Items from a data source:

○ ○ ○ ○ ○ ○ ○

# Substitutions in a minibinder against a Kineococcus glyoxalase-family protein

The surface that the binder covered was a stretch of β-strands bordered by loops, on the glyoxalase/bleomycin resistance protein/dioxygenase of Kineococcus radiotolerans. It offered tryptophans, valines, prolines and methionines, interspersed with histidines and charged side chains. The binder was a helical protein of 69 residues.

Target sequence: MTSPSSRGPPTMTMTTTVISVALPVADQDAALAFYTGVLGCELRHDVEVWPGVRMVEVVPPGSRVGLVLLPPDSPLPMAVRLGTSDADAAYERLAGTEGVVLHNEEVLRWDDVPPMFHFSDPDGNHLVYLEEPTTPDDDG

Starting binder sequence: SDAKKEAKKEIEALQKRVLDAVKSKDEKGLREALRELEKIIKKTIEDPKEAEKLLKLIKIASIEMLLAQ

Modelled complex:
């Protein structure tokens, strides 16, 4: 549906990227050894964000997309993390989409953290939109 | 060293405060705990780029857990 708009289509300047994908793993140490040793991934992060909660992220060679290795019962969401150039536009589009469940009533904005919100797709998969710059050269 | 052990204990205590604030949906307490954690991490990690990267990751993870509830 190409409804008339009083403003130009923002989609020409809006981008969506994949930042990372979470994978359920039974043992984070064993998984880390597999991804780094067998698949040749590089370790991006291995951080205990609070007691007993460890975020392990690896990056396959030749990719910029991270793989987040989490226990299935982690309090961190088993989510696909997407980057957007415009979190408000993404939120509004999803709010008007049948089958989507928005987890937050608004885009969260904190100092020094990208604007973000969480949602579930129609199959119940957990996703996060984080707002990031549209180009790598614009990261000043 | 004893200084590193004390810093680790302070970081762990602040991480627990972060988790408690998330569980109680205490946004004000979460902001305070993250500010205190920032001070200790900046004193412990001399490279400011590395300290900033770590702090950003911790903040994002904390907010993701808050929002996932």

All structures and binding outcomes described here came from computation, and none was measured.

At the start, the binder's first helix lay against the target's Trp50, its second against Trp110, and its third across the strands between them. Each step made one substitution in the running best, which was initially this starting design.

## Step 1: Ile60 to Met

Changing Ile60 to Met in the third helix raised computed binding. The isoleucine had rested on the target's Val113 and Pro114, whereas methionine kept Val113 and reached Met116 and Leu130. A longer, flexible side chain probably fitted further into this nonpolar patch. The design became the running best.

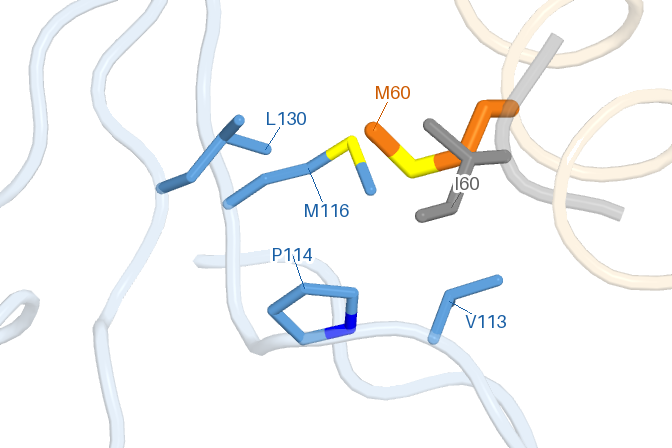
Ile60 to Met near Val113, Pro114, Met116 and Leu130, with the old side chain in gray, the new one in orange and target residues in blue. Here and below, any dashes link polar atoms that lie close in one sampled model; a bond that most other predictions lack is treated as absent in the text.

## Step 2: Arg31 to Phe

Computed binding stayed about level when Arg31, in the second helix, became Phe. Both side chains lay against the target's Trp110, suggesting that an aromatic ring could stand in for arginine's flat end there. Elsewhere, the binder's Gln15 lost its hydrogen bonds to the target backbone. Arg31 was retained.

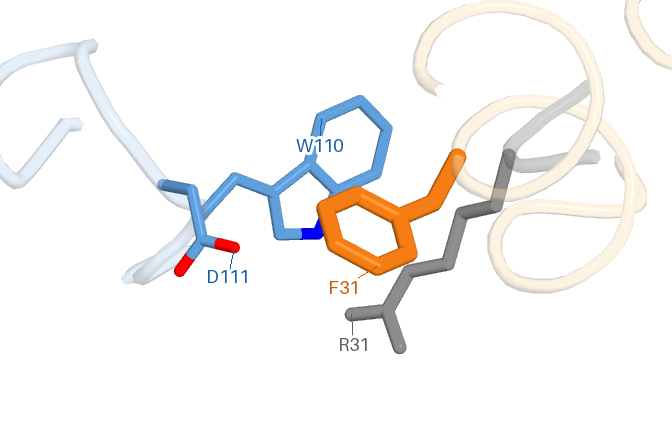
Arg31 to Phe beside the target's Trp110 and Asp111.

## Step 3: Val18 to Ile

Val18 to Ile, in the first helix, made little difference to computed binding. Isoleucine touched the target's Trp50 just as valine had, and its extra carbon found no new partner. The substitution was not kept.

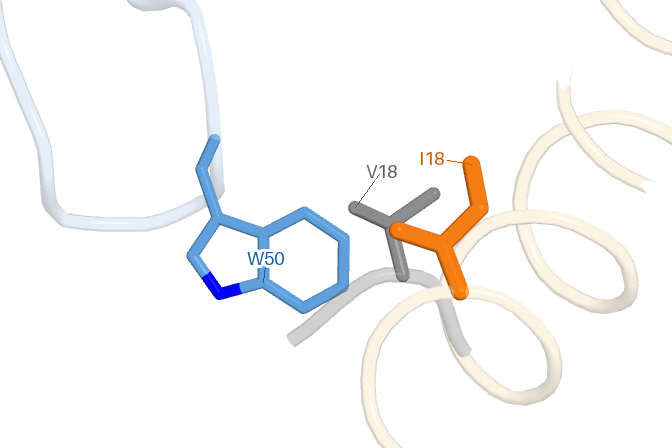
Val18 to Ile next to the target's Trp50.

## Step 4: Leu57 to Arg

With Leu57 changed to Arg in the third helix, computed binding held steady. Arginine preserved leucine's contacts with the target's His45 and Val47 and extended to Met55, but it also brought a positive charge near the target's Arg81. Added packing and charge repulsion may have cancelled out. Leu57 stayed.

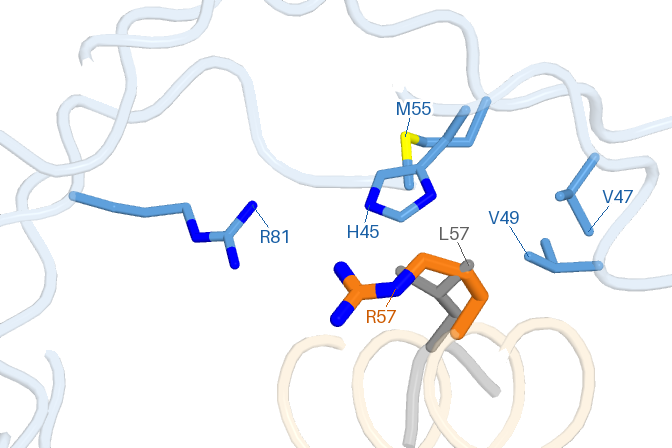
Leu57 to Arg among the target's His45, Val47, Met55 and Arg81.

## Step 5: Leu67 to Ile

○ ○ ○ ○ ○ ○ ○

■ Work instruction ■
Go through the data and show each line that holds "sequence".

■ Result for this task ■
Target sequence: MTSPSSRGPPTMTMTTTVISVALPVADQDAALAFYTGVLGCELRHDVEVWPGVRMVEVVPPGSRVGLVLLPPDSPLPMAVRLGTSDADAAYERLAGTEGVVLHNEEVLRWDDVPPMFHFSDPDGNHLVYLEEPTTPDDDG
Starting binder sequence: SDAKKEAKKEIEALQKRVLDAVKSKDEKGLREALRELEKIIKKTIEDPKEAEKLLKLIKIASIEMLLAQ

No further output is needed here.